== Working data
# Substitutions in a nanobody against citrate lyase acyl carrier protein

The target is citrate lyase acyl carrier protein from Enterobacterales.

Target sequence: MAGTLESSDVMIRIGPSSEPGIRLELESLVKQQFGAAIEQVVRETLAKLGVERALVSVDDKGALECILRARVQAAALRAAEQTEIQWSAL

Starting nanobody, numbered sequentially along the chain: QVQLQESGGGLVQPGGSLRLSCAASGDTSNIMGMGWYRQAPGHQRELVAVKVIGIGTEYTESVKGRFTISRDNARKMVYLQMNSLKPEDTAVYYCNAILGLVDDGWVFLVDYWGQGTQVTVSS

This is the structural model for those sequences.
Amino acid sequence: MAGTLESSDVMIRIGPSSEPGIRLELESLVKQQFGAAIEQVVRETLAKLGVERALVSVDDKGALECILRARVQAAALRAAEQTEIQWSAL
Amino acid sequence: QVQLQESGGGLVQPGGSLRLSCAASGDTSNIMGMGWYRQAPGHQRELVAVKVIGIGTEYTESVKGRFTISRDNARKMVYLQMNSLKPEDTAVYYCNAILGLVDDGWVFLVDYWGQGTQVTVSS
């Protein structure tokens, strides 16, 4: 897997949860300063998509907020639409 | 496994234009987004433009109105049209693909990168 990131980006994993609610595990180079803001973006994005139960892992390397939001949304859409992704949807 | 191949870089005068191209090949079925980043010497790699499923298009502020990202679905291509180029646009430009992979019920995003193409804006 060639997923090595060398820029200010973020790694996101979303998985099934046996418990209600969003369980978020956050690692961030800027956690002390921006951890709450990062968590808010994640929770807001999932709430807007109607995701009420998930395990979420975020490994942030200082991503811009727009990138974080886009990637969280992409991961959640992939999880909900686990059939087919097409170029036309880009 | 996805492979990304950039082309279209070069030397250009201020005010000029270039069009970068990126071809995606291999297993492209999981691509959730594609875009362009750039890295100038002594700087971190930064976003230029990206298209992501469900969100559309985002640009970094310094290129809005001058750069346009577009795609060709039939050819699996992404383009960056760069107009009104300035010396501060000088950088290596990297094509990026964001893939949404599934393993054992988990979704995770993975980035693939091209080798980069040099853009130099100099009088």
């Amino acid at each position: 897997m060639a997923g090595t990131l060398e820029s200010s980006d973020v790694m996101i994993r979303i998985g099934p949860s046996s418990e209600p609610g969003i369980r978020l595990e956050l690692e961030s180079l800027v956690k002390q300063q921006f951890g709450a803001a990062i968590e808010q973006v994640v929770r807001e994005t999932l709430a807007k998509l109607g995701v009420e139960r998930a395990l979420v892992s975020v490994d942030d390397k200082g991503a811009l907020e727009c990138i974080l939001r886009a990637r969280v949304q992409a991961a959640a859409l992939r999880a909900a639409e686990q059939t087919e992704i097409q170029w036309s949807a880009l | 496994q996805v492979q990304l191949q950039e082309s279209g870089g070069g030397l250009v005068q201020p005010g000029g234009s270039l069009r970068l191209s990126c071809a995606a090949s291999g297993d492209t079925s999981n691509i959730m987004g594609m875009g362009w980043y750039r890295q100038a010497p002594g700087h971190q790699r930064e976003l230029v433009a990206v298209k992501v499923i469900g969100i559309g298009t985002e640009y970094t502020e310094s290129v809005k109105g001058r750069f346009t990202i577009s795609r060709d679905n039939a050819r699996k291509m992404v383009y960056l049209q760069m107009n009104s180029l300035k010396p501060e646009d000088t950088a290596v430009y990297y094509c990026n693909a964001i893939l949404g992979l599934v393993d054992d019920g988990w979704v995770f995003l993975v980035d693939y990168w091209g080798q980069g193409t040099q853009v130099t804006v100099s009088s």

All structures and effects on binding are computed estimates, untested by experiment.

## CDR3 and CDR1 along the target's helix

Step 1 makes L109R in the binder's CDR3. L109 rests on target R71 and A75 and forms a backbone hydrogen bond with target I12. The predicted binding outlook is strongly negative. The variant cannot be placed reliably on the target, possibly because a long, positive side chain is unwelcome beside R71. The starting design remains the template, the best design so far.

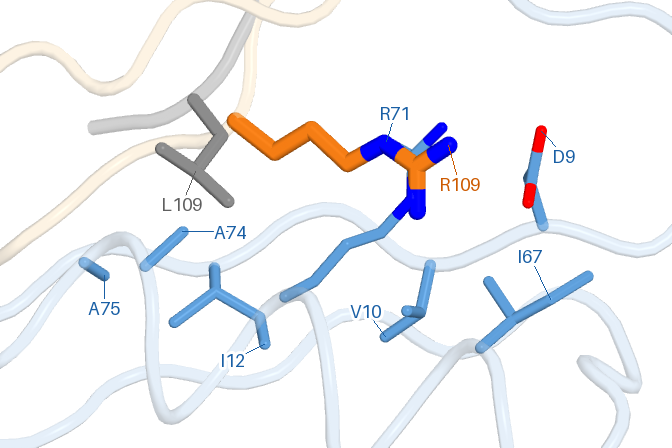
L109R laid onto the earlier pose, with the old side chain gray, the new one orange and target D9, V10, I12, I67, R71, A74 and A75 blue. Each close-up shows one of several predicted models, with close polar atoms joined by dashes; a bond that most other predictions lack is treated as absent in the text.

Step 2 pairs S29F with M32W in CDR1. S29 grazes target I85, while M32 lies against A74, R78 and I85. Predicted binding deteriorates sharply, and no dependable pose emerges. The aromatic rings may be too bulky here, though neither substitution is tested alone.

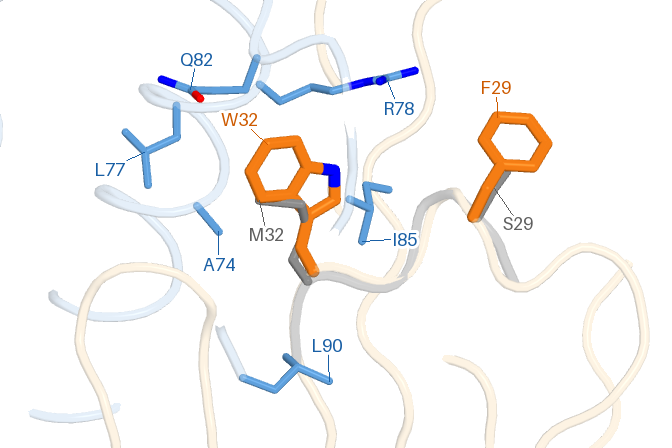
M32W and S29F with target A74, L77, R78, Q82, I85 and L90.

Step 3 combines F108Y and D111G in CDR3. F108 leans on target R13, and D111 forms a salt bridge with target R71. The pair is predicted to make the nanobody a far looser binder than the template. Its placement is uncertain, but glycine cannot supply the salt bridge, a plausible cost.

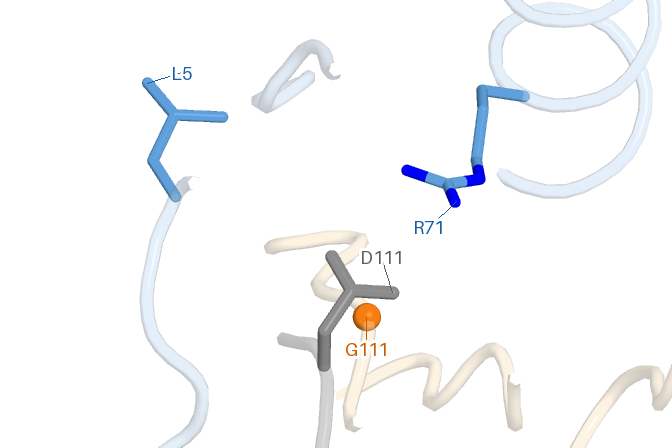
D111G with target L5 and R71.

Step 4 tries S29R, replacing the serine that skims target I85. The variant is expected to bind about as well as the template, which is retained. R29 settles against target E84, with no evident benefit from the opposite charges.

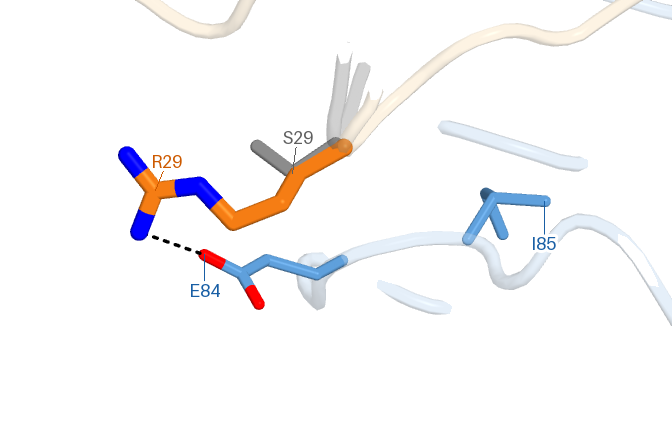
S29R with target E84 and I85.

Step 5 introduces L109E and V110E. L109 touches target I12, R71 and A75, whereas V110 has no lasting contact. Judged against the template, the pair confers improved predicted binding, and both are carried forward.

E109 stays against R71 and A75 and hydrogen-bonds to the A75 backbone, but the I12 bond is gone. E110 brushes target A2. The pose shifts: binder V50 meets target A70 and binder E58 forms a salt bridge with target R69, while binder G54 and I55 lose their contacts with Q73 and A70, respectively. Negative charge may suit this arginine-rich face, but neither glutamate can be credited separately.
====
- [Your task]
Return every line of the listing exactly, leaving its pictures behind.

- [Answer space]
# Substitutions in a nanobody against citrate lyase acyl carrier protein

The target is citrate lyase acyl carrier protein from Enterobacterales.

Target sequence: MAGTLESSDVMIRIGPSSEPGIRLELESLVKQQFGAAIEQVVRETLAKLGVERALVSVDDKGALECILRARVQAAALRAAEQTEIQWSAL

Starting nanobody, numbered sequentially along the chain: QVQLQESGGGLVQPGGSLRLSCAASGDTSNIMGMGWYRQAPGHQRELVAVKVIGIGTEYTESVKGRFTISRDNARKMVYLQMNSLKPEDTAVYYCNAILGLVDDGWVFLVDYWGQGTQVTVSS

This is the structural model for those sequences.
Amino acid sequence: MAGTLESSDVMIRIGPSSEPGIRLELESLVKQQFGAAIEQVVRETLAKLGVERALVSVDDKGALECILRARVQAAALRAAEQTEIQWSAL
Amino acid sequence: QVQLQESGGGLVQPGGSLRLSCAASGDTSNIMGMGWYRQAPGHQRELVAVKVIGIGTEYTESVKGRFTISRDNARKMVYLQMNSLKPEDTAVYYCNAILGLVDDGWVFLVDYWGQGTQVTVSS
């Protein structure tokens, strides 16, 4: 897997949860300063998509907020639409 | 496994234009987004433009109105049209693909990168 990131980006994993609610595990180079803001973006994005139960892992390397939001949304859409992704949807 | 191949870089005068191209090949079925980043010497790699499923298009502020990202679905291509180029646009430009992979019920995003193409804006 060639997923090595060398820029200010973020790694996101979303998985099934046996418990209600969003369980978020956050690692961030800027956690002390921006951890709450990062968590808010994640929770807001999932709430807007109607995701009420998930395990979420975020490994942030200082991503811009727009990138974080886009990637969280992409991961959640992939999880909900686990059939087919097409170029036309880009 | 996805492979990304950039082309279209070069030397250009201020005010000029270039069009970068990126071809995606291999297993492209999981691509959730594609875009362009750039890295100038002594700087971190930064976003230029990206298209992501469900969100559309985002640009970094310094290129809005001058750069346009577009795609060709039939050819699996992404383009960056760069107009009104300035010396501060000088950088290596990297094509990026964001893939949404599934393993054992988990979704995770993975980035693939091209080798980069040099853009130099100099009088």
């Amino acid at each position: 897997m060639a997923g090595t990131l060398e820029s200010s980006d973020v790694m996101i994993r979303i998985g099934p949860s046996s418990e209600p609610g969003i369980r978020l595990e956050l690692e961030s180079l800027v956690k002390q300063q921006f951890g709450a803001a990062i968590e808010q973006v994640v929770r807001e994005t999932l709430a807007k998509l109607g995701v009420e139960r998930a395990l979420v892992s975020v490994d942030d390397k200082g991503a811009l907020e727009c990138i974080l939001r886009a990637r969280v949304q992409a991961a959640a859409l992939r999880a909900a639409e686990q059939t087919e992704i097409q170029w036309s949807a880009l | 496994q996805v492979q990304l191949q950039e082309s279209g870089g070069g030397l250009v005068q201020p005010g000029g234009s270039l069009r970068l191209s990126c071809a995606a090949s291999g297993d492209t079925s999981n691509i959730m987004g594609m875009g362009w980043y750039r890295q100038a010497p002594g700087h971190q790699r930064e976003l230029v433009a990206v298209k992501v499923i469900g969100i559309g298009t985002e640009y970094t502020e310094s290129v809005k109105g001058r750069f346009t990202i577009s795609r060709d679905n039939a050819r699996k291509m992404v383009y960056l049209q760069m107009n009104s180029l300035k010396p501060e646009d000088t950088a290596v430009y990297y094509c990026n693909a964001i893939l949404g992979l599934v393993d054992d019920g988990w979704v995770f995003l993975v980035d693939y990168w091209g080798q980069g193409t040099q853009v130099t804006v100099s009088s």

All structures and effects on binding are computed estimates, untested by experiment.

## CDR3 and CDR1 along the target's helix

Step 1 makes L109R in the binder's CDR3. L109 rests on target R71 and A75 and forms a backbone hydrogen bond with target I12. The predicted binding outlook is strongly negative. The variant cannot be placed reliably on the target, possibly because a long, positive side chain is unwelcome beside R71. The starting design remains the template, the best design so far.

L109R laid onto the earlier pose, with the old side chain gray, the new one orange and target D9, V10, I12, I67, R71, A74 and A75 blue. Each close-up shows one of several predicted models, with close polar atoms joined by dashes; a bond that most other predictions lack is treated as absent in the text.

Step 2 pairs S29F with M32W in CDR1. S29 grazes target I85, while M32 lies against A74, R78 and I85. Predicted binding deteriorates sharply, and no dependable pose emerges. The aromatic rings may be too bulky here, though neither substitution is tested alone.

M32W and S29F with target A74, L77, R78, Q82, I85 and L90.

Step 3 combines F108Y and D111G in CDR3. F108 leans on target R13, and D111 forms a salt bridge with target R71. The pair is predicted to make the nanobody a far looser binder than the template. Its placement is uncertain, but glycine cannot supply the salt bridge, a plausible cost.

D111G with target L5 and R71.

Step 4 tries S29R, replacing the serine that skims target I85. The variant is expected to bind about as well as the template, which is retained. R29 settles against target E84, with no evident benefit from the opposite charges.

S29R with target E84 and I85.

Step 5 introduces L109E and V110E. L109 touches target I12, R71 and A75, whereas V110 has no lasting contact. Judged against the template, the pair confers improved predicted binding, and both are carried forward.

E109 stays against R71 and A75 and hydrogen-bonds to the A75 backbone, but the I12 bond is gone. E110 brushes target A2. The pose shifts: binder V50 meets target A70 and binder E58 forms a salt bridge with target R69, while binder G54 and I55 lose their contacts with Q73 and A70, respectively. Negative charge may suit this arginine-rich face, but neither glutamate can be credited separately.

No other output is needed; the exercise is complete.